* **Listed entries**:
···
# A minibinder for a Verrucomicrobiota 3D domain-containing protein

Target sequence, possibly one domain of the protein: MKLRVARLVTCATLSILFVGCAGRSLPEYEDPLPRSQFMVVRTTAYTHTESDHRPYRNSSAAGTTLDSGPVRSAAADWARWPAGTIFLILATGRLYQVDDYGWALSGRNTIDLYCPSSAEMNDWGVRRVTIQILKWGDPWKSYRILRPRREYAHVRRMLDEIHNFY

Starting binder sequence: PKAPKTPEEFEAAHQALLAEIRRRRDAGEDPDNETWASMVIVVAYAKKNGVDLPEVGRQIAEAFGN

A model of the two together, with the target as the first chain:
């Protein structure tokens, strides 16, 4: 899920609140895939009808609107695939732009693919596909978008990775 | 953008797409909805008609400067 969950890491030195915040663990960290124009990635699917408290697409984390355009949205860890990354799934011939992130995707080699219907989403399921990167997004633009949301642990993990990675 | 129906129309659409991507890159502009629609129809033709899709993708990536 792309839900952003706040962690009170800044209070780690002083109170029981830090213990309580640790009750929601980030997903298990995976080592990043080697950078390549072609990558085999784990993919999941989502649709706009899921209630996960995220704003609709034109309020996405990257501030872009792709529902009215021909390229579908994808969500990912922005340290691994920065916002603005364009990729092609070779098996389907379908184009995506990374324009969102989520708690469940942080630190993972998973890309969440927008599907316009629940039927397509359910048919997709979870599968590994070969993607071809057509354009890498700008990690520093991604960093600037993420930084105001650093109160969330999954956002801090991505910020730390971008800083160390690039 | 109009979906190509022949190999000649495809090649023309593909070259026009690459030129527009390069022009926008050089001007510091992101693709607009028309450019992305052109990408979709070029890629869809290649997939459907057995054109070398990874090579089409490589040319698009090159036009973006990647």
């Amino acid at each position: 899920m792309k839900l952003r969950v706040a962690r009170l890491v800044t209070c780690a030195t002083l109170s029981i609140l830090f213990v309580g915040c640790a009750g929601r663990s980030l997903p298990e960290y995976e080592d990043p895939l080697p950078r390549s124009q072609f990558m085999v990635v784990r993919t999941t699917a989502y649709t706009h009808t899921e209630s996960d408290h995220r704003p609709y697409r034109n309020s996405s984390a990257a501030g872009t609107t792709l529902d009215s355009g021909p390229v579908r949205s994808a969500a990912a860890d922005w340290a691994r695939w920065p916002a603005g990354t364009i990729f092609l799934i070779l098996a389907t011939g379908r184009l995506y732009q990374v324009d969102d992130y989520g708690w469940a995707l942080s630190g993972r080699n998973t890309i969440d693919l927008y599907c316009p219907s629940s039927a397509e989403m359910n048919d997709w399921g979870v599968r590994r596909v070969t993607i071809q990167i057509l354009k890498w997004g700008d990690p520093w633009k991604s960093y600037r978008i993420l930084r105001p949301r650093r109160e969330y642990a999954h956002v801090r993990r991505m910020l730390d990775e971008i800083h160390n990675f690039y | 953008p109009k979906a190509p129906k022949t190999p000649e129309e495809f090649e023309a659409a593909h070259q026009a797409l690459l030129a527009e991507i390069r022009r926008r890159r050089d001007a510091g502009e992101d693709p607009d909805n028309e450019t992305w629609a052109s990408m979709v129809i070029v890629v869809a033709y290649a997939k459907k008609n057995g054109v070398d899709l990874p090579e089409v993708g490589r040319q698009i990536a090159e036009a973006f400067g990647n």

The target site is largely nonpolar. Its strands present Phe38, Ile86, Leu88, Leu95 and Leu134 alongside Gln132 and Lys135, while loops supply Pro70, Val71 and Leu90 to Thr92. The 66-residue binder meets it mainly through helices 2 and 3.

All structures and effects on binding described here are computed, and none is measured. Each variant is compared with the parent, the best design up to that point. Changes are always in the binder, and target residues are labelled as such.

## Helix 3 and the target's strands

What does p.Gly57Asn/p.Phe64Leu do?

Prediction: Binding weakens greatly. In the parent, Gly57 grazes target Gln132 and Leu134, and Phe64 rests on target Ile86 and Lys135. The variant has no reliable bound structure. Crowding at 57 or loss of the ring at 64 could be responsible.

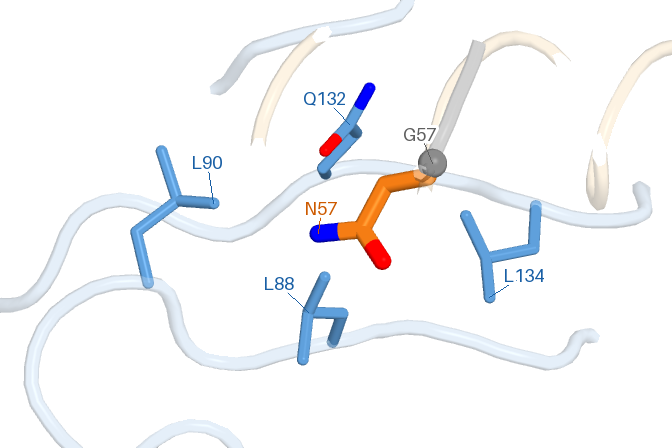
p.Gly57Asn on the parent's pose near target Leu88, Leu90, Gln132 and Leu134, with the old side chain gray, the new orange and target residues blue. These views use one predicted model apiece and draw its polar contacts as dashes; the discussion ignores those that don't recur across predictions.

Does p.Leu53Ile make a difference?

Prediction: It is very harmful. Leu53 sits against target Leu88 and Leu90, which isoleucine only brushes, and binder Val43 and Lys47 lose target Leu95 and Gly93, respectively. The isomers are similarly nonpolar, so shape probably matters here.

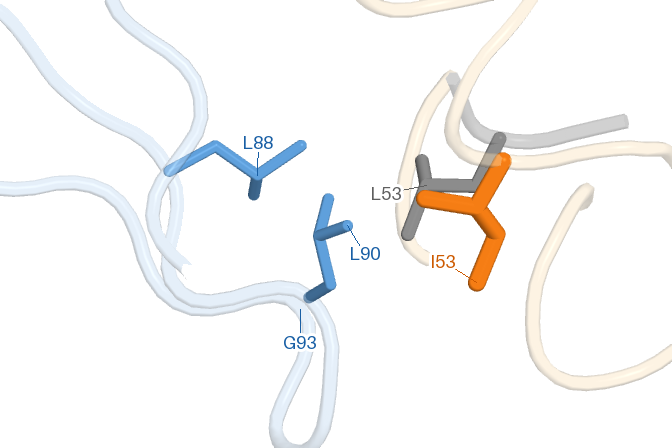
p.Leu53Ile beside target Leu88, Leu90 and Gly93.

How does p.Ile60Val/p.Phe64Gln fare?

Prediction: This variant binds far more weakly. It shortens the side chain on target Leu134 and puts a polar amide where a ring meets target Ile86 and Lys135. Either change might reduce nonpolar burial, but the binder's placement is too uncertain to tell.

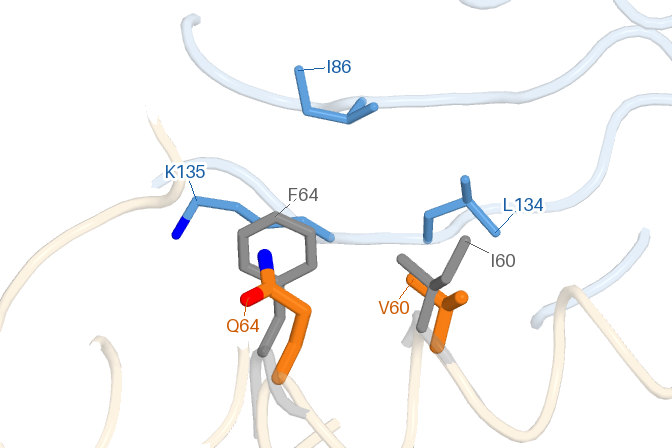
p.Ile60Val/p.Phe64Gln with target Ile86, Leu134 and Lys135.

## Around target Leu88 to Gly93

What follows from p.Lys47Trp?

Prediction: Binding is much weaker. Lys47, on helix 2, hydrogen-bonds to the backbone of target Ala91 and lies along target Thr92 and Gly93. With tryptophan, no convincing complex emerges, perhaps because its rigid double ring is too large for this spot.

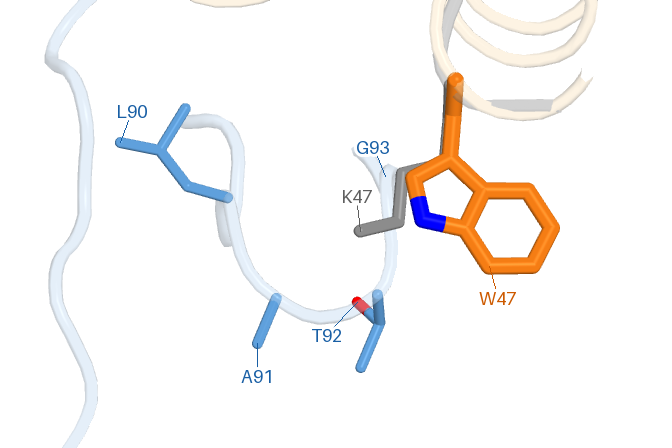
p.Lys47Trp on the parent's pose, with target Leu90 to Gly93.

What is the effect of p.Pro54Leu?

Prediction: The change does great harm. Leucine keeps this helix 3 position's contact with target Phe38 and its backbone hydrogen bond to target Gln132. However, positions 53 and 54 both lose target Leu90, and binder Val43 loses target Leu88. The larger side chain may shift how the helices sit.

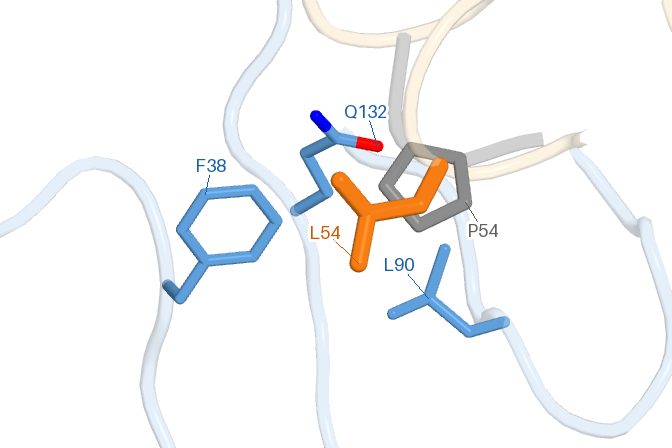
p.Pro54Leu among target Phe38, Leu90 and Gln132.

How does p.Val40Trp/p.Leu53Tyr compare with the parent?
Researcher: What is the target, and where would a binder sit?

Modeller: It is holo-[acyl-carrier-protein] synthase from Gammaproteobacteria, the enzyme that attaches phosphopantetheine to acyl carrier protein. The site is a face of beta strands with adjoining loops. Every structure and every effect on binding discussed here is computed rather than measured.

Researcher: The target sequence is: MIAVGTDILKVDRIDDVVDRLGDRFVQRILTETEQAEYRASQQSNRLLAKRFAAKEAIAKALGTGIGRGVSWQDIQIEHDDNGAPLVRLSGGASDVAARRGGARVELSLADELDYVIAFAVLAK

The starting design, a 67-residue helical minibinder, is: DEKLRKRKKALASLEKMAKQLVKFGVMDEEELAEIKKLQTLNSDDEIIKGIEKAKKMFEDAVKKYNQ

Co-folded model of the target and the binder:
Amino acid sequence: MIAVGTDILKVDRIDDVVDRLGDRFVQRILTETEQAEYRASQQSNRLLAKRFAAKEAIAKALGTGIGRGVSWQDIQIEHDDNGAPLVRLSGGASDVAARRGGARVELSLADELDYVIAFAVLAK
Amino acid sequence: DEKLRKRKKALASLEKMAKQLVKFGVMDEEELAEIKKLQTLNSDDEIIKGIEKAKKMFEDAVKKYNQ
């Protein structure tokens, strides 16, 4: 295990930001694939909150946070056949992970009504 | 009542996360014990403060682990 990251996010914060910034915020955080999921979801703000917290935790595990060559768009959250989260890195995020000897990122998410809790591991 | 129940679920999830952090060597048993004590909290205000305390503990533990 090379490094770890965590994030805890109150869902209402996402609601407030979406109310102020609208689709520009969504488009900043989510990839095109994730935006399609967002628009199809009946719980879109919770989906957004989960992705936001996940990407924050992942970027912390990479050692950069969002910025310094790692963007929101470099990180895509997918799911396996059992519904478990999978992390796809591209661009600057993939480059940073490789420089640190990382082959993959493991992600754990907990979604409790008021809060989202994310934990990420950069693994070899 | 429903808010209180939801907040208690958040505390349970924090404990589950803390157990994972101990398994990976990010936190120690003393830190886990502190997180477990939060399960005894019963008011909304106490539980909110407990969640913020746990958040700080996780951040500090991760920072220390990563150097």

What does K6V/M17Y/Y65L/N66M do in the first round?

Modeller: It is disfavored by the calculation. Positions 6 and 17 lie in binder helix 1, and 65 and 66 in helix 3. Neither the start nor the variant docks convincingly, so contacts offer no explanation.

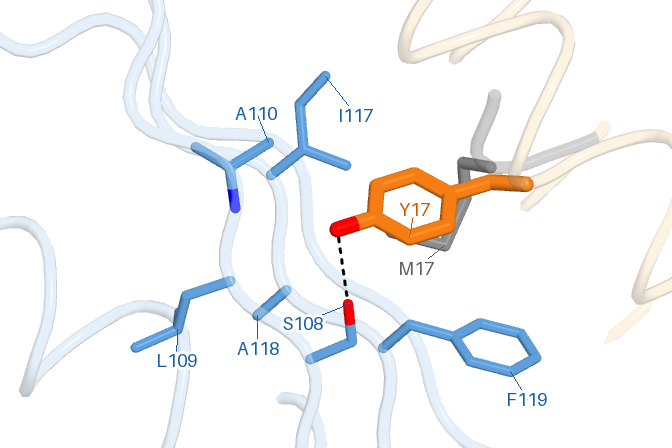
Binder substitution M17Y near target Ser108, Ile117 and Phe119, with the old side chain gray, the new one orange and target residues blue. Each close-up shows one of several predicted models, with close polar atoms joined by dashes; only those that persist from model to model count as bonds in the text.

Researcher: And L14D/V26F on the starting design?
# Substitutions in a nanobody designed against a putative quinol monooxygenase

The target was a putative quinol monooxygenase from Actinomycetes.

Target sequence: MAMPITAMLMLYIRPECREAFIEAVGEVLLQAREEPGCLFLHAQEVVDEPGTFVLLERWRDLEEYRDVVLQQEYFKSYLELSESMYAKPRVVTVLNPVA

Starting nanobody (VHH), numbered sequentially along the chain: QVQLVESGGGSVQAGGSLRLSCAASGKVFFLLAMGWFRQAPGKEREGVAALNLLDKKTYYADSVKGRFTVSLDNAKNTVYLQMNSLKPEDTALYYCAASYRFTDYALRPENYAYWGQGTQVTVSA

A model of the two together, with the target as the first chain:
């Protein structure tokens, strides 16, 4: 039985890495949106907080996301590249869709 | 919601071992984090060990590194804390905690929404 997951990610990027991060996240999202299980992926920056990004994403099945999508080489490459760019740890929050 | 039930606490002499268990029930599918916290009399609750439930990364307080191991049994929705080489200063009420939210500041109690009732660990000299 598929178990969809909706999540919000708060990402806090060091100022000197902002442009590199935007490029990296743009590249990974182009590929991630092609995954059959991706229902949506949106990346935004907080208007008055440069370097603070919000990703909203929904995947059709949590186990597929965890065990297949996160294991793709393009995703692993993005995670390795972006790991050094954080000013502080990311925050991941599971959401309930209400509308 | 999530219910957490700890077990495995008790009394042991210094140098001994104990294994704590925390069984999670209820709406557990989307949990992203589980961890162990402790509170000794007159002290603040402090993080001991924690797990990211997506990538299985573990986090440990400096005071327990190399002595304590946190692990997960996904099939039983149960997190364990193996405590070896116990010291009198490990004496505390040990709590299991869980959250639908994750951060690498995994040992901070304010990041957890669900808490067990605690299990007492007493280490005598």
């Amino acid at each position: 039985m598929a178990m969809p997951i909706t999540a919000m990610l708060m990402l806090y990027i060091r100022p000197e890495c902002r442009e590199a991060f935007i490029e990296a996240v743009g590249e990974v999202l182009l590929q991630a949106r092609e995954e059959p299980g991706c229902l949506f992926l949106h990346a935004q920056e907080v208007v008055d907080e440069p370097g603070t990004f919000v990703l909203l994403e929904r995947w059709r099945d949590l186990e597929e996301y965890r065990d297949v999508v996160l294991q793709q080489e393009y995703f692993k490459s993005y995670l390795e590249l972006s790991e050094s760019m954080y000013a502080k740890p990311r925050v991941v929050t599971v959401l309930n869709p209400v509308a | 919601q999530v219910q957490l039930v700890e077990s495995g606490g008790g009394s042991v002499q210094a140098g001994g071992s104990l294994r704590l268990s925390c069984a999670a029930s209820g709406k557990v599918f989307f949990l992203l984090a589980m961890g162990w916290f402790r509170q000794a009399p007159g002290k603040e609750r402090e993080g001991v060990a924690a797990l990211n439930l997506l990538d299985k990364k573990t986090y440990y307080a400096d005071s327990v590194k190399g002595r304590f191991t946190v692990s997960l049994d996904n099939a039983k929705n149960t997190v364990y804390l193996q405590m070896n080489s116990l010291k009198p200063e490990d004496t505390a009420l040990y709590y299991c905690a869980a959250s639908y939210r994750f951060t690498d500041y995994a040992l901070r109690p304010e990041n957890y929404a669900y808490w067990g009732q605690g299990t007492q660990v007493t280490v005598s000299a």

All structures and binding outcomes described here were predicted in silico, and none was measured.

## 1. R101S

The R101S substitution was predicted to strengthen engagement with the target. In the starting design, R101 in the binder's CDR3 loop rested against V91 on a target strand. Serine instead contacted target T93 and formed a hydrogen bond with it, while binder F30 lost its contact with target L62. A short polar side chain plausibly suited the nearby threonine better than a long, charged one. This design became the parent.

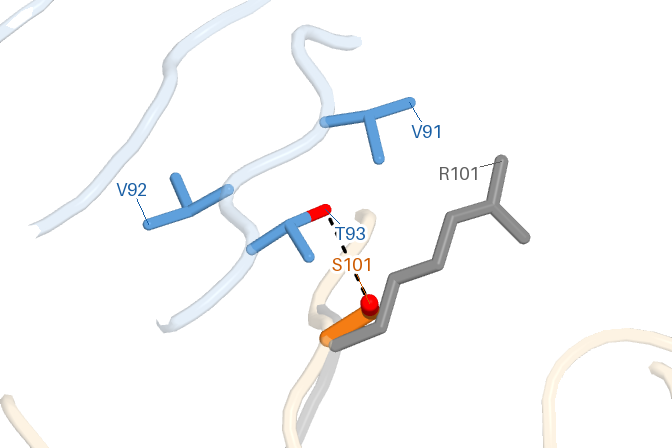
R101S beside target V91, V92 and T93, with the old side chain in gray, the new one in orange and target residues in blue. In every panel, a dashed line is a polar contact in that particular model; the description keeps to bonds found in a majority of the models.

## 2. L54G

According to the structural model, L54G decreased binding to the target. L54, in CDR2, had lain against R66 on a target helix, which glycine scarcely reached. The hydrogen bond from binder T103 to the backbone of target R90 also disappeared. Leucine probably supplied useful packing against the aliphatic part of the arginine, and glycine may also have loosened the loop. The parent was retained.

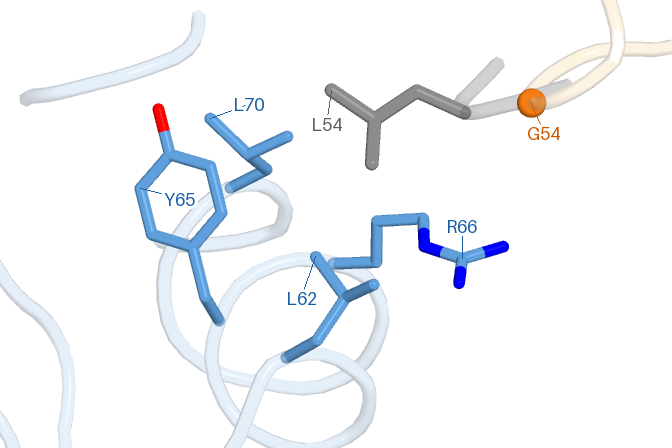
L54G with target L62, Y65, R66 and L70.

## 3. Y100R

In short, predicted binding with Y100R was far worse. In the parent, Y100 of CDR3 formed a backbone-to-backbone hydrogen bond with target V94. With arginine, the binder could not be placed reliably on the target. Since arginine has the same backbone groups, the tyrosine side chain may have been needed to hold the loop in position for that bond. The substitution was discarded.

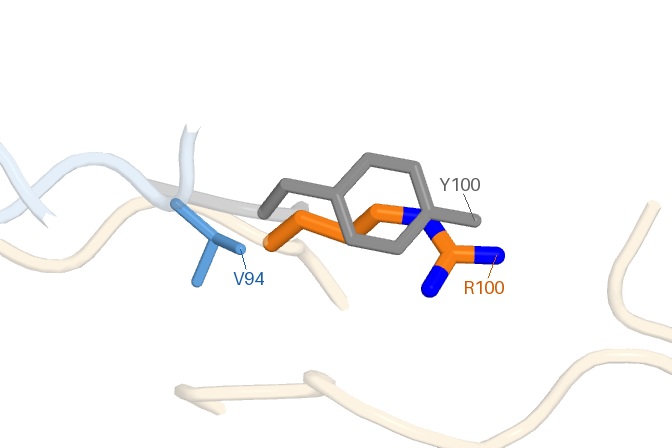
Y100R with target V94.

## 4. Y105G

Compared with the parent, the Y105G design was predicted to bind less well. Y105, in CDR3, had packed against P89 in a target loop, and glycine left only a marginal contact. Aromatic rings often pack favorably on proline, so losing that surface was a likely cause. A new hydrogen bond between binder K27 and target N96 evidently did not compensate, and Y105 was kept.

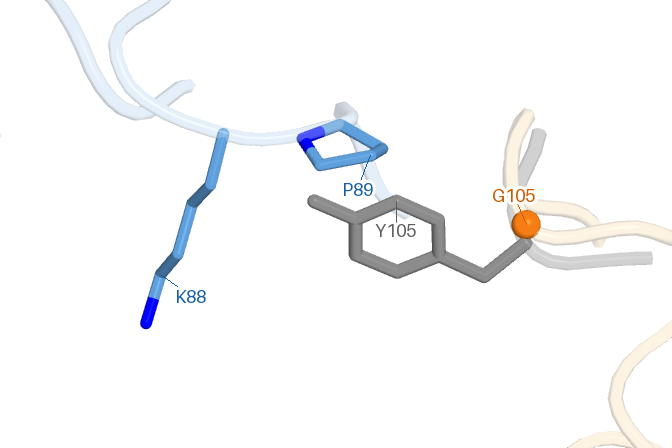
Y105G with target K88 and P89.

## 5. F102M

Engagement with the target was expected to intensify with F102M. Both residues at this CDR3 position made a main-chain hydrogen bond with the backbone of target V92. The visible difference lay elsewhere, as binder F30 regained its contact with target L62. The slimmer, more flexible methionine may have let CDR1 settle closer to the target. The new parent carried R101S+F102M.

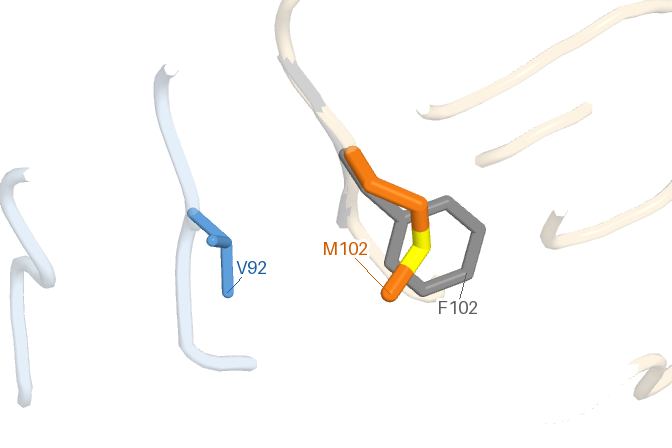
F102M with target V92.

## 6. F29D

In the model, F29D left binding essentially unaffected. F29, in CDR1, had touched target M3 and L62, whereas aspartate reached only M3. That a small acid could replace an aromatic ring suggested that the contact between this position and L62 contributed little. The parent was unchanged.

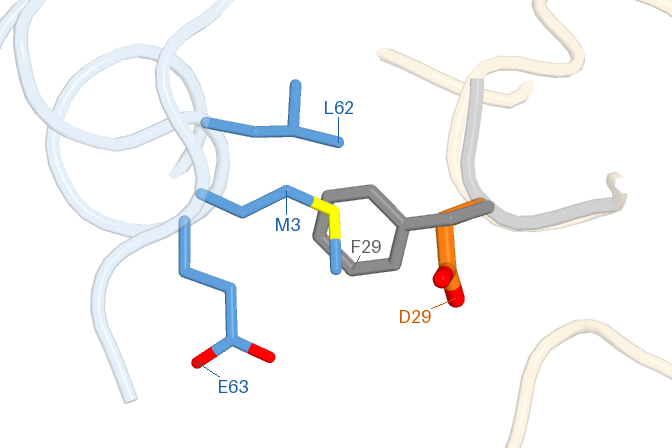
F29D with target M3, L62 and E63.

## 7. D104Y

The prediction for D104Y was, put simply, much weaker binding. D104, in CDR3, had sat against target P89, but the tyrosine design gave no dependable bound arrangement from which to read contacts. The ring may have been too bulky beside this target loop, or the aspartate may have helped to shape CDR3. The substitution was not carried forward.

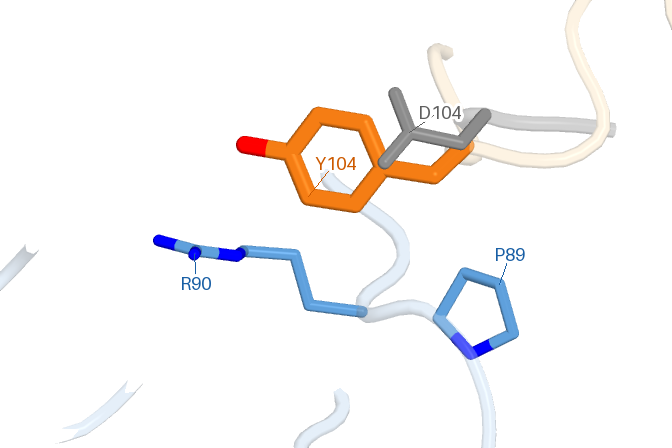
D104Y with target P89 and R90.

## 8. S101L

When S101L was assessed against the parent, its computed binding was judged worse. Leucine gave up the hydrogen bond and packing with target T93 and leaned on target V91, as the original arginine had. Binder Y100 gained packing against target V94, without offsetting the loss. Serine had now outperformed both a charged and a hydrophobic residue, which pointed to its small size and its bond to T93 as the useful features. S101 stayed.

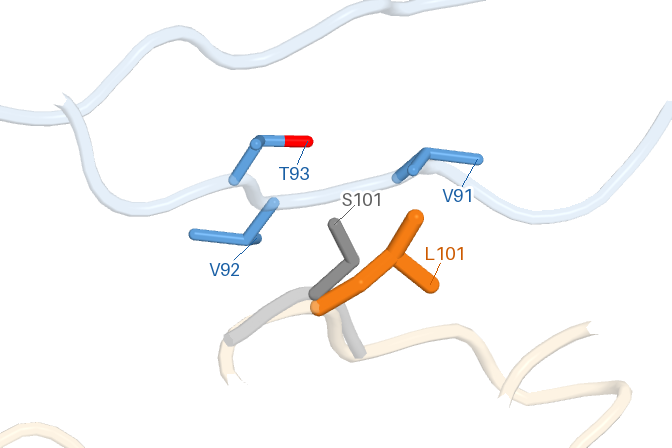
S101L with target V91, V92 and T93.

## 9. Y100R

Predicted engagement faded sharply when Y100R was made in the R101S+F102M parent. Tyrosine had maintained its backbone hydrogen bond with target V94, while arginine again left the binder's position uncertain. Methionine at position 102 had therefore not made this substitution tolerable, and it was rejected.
···
* **Task item**: Every line from the data above that contains "glycine" must appear in the answer.

* **Written solution**:
According to the structural model, L54G decreased binding to the target. L54, in CDR2, had lain against R66 on a target helix, which glycine scarcely reached. The hydrogen bond from binder T103 to the backbone of target R90 also disappeared. Leucine probably supplied useful packing against the aliphatic part of the arginine, and glycine may also have loosened the loop. The parent was retained.
Compared with the parent, the Y105G design was predicted to bind less well. Y105, in CDR3, had packed against P89 in a target loop, and glycine left only a marginal contact. Aromatic rings often pack favorably on proline, so losing that surface was a likely cause. A new hydrogen bond between binder K27 and target N96 evidently did not compensate, and Y105 was kept.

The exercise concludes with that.